Before coming to Berlin in 1989 to work for the Social Democrat commerce senator, Rommerskirchen was director of the port and transport authority in Hamburg, a key transit route for trade with East Germany. He had often traveled to Warnemünde, Rostock, Wismar, Leipzig, Dresden and East Berlin. "I knew a lot about East Germany," he said.

On Oct. 31, the West Berlin government decided to appoint a task force "to prepare for a large increase in visitors and tourism from East Berlin and East Germany." Rommerskirchen was put in charge. There was a lot of work to do.

West Berlin's Transit Authority had to be prepared, to ensure that the subway system and local transport network would not collapse due to overcrowding. The Easterners would need proper maps, since their own showed West Berlin only as a blank white space. They would have to be informed that they could use public transportation free of charge. West Berlin needed to be ready to make extra accommodations.

For months, the city had already been full of East German refugees. Avoiding tensions between Westerners and Easterners would be a priority. The press office drew up a plan on ways to promote "positive awareness" among West Berliners. Mayor Momper would write an open letter to the city's residents.

Schröder did send a list of additional border crossings to Schabowski via Stolpe. In Schröder's office in those days, the radio was always playing quietly in the background. It could happen at any time.

On Nov. 6, the SED party newspaper Neues Deutschland published a two-page spread detailing the planned new travel regulations. It did not read like freedom to travel but instead seemed like a mass of restrictions. East Germans took to the streets in protest against it. The SED leadership realized that they would have to revise the draft or the masses would not be calmed.
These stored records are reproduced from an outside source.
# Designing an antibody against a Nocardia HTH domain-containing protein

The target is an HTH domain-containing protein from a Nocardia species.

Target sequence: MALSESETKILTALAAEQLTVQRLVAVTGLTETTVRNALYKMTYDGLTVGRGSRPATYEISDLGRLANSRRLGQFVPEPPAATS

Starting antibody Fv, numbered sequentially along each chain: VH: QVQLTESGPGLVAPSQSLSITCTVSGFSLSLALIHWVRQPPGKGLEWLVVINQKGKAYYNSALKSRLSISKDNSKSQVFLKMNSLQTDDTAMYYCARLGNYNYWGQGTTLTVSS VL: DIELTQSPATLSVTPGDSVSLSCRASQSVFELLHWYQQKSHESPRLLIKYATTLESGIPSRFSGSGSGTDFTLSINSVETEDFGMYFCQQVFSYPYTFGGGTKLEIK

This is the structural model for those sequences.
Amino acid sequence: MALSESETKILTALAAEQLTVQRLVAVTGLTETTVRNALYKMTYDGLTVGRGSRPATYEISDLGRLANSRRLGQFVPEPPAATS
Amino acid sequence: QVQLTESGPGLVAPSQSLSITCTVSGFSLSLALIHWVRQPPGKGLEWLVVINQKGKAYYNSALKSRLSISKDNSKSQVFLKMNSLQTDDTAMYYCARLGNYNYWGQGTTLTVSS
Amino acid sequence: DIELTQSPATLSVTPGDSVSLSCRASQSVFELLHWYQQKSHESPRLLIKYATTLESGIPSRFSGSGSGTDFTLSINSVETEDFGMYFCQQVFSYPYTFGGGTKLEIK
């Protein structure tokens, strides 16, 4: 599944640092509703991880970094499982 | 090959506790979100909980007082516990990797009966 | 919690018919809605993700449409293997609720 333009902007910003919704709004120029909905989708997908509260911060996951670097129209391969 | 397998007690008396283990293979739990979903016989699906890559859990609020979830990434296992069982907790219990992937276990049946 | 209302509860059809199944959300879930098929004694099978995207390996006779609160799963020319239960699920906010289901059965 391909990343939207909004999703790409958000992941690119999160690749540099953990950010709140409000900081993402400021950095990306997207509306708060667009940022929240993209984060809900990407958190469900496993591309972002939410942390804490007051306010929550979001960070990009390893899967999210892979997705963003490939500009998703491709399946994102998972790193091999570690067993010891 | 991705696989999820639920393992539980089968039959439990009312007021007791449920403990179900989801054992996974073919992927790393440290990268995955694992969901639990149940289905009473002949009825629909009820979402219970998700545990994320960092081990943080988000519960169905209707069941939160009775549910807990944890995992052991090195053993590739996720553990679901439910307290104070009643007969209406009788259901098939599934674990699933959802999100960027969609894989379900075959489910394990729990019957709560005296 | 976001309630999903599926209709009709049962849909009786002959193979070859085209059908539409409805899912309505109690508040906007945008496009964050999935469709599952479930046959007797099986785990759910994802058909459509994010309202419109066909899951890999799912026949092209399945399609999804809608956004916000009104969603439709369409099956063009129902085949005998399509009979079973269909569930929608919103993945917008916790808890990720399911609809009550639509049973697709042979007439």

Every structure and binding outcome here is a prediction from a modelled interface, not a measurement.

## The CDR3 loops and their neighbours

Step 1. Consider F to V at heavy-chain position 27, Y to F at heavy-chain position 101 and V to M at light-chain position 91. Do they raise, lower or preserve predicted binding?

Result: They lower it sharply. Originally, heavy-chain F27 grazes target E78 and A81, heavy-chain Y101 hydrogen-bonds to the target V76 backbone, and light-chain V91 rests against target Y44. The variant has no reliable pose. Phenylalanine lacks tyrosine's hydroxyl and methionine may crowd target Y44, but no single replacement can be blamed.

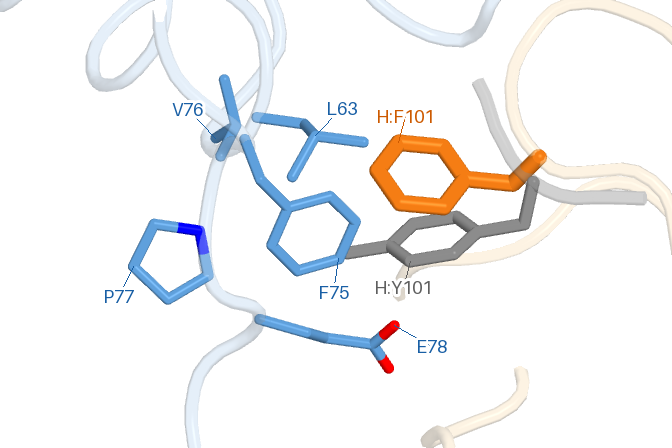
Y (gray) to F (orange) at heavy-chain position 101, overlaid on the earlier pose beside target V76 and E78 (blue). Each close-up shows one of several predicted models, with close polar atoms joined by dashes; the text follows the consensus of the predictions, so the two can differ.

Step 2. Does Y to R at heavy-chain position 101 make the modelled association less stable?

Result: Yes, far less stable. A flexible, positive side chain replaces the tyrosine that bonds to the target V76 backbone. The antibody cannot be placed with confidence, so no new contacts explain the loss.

In the meantime, West Berlin newspapers were reporting on the city's preparations. A headline in taz, the left-wing daily, read: "As if the Berlin Wall is nothing more than history." Beneath the headline "Please leave your Trabis at home," Germany's largest tabloid Bild invited East Germans to leave their cars parked behind the border.

On Nov. 9, the conservative daily Berliner Morgenpost wrote that West Berlin's transport senator was considering shutting down Ku'damm - the city's most famous boulevard - when the East Germans came. At midday, Mayor Momper was chairing a meeting on employment in the Reichstag building. Rommers­kirchen had brought a suitcase full of work and was leafing through stacks of documents on the sidelines.

An usher asked him to come to the telephone. It was a Bild reporter with the news that Krenz's people were talking about freedom of travel and that it looked as if things were about to come to a head. Rommerskirchen went to Momper and whispered in his ear: "Walter, some very serious things are going to happen today."

That evening, Schabowski read out the new travel regulation on East German television. At 7:30 p.m., Momper appeared on Berlin's regional television station. He called it a day of joy: "Every East German citizen can come to us and visit." Lines of Trabant cars were already forming at the border crossings.

Both Berlins were prepared, if not well then at least adequately. The next day, Schabowski sent Schröder the approved list of new border crossings. Schröder made a copy of it for Mayor Momper, who then gave it to Foreign Minister Hans-Dietrich Genscher, who then read it aloud in front of West Berlin's City Hall. The crowd went wild.

On the night of Nov. 10, they printed brochures. The subways and city trains ran, completely overfilled but without interruption. On the first weekend the Wall was open, more than two million people flooded into West Berlin - four times the initial estimate of 500,000. Berlin's civil servants had guessed wrong.